Data excerpts:
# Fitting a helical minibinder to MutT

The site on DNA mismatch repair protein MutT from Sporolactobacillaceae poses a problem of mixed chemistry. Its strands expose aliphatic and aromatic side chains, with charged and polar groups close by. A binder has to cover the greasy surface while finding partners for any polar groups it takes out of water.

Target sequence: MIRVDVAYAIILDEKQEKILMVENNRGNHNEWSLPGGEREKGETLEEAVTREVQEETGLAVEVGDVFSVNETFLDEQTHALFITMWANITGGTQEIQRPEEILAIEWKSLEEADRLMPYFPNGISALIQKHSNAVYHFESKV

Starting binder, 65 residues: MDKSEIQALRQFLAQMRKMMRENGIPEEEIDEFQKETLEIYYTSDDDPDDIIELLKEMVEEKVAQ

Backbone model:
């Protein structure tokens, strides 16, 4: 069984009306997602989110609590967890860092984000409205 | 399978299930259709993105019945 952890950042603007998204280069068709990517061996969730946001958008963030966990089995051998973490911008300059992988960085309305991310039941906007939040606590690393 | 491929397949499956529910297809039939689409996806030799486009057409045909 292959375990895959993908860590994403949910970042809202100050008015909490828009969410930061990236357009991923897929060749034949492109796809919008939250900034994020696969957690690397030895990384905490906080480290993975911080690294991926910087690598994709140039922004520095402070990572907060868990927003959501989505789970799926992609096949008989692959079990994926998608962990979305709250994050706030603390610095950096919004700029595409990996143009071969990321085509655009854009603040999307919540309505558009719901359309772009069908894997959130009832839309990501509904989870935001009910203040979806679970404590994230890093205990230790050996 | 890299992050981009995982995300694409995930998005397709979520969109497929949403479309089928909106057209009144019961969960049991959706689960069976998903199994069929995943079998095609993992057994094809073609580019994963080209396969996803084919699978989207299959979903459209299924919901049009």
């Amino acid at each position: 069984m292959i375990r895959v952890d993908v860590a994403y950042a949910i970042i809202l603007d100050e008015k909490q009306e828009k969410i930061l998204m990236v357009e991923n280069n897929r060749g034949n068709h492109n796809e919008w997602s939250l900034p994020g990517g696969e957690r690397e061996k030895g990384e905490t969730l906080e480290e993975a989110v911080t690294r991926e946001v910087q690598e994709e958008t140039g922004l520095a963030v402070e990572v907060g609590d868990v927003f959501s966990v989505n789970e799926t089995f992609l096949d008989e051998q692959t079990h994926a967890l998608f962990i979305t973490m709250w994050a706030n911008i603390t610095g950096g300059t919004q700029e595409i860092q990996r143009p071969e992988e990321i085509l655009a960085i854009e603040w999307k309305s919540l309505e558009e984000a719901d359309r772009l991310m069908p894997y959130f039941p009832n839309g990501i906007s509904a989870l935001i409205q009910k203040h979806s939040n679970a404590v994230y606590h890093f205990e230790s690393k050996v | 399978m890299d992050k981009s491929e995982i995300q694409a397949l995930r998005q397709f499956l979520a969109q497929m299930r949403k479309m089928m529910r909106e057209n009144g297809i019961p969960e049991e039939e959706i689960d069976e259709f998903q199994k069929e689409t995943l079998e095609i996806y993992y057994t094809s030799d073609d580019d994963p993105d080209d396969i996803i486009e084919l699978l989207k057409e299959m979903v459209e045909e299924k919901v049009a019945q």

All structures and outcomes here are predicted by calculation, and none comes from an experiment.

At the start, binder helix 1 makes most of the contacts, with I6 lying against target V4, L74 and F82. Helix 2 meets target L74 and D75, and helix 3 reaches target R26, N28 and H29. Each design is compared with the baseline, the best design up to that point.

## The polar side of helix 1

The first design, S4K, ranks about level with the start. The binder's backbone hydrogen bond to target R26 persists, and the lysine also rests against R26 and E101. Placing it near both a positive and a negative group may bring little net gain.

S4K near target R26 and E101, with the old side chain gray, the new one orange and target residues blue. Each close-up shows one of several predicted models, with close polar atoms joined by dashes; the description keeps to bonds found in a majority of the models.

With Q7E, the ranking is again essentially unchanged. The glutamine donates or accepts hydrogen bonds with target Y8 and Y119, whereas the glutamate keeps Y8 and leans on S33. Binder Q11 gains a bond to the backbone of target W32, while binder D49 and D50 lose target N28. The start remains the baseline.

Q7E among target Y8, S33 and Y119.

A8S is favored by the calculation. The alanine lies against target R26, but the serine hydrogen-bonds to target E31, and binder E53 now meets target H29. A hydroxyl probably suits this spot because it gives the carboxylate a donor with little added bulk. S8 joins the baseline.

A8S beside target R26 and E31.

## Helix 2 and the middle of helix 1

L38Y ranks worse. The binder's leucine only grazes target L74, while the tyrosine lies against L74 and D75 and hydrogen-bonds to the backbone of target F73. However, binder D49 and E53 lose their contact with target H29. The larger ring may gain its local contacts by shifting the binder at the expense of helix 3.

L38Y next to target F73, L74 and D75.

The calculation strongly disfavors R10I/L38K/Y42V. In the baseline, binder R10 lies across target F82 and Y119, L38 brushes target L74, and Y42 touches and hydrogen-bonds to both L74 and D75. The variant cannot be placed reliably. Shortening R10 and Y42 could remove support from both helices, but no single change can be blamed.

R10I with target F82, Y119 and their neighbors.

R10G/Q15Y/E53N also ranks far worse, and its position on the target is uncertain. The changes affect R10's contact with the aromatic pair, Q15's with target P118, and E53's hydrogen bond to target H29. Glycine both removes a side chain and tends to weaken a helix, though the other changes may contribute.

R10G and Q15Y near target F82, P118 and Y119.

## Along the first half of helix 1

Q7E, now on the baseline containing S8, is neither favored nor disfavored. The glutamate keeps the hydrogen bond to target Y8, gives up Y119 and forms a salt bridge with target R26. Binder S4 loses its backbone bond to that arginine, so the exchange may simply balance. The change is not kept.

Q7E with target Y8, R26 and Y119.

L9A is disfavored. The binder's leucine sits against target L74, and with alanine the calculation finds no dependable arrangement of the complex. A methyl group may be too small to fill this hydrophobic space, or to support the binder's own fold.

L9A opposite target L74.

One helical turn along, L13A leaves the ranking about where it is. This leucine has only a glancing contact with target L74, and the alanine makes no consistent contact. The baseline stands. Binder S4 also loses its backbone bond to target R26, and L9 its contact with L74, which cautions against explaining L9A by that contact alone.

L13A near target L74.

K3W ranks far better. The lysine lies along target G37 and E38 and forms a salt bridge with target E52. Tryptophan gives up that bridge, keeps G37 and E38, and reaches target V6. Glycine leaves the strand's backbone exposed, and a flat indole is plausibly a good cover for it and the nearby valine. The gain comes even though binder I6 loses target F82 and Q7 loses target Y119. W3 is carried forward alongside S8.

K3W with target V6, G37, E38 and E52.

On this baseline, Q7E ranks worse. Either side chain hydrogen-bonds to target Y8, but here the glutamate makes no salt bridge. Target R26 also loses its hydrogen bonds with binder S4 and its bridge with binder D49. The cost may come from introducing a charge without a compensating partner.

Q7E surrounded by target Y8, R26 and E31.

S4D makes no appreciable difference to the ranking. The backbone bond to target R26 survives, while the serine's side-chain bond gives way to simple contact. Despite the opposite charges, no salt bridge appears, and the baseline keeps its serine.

Assignment :: Return all lines from the data that include the string "opposite".

Expected answer ::
L9A opposite target L74.
S4D makes no appreciable difference to the ranking. The backbone bond to target R26 survives, while the serine's side-chain bond gives way to simple contact. Despite the opposite charges, no salt bridge appears, and the baseline keeps its serine.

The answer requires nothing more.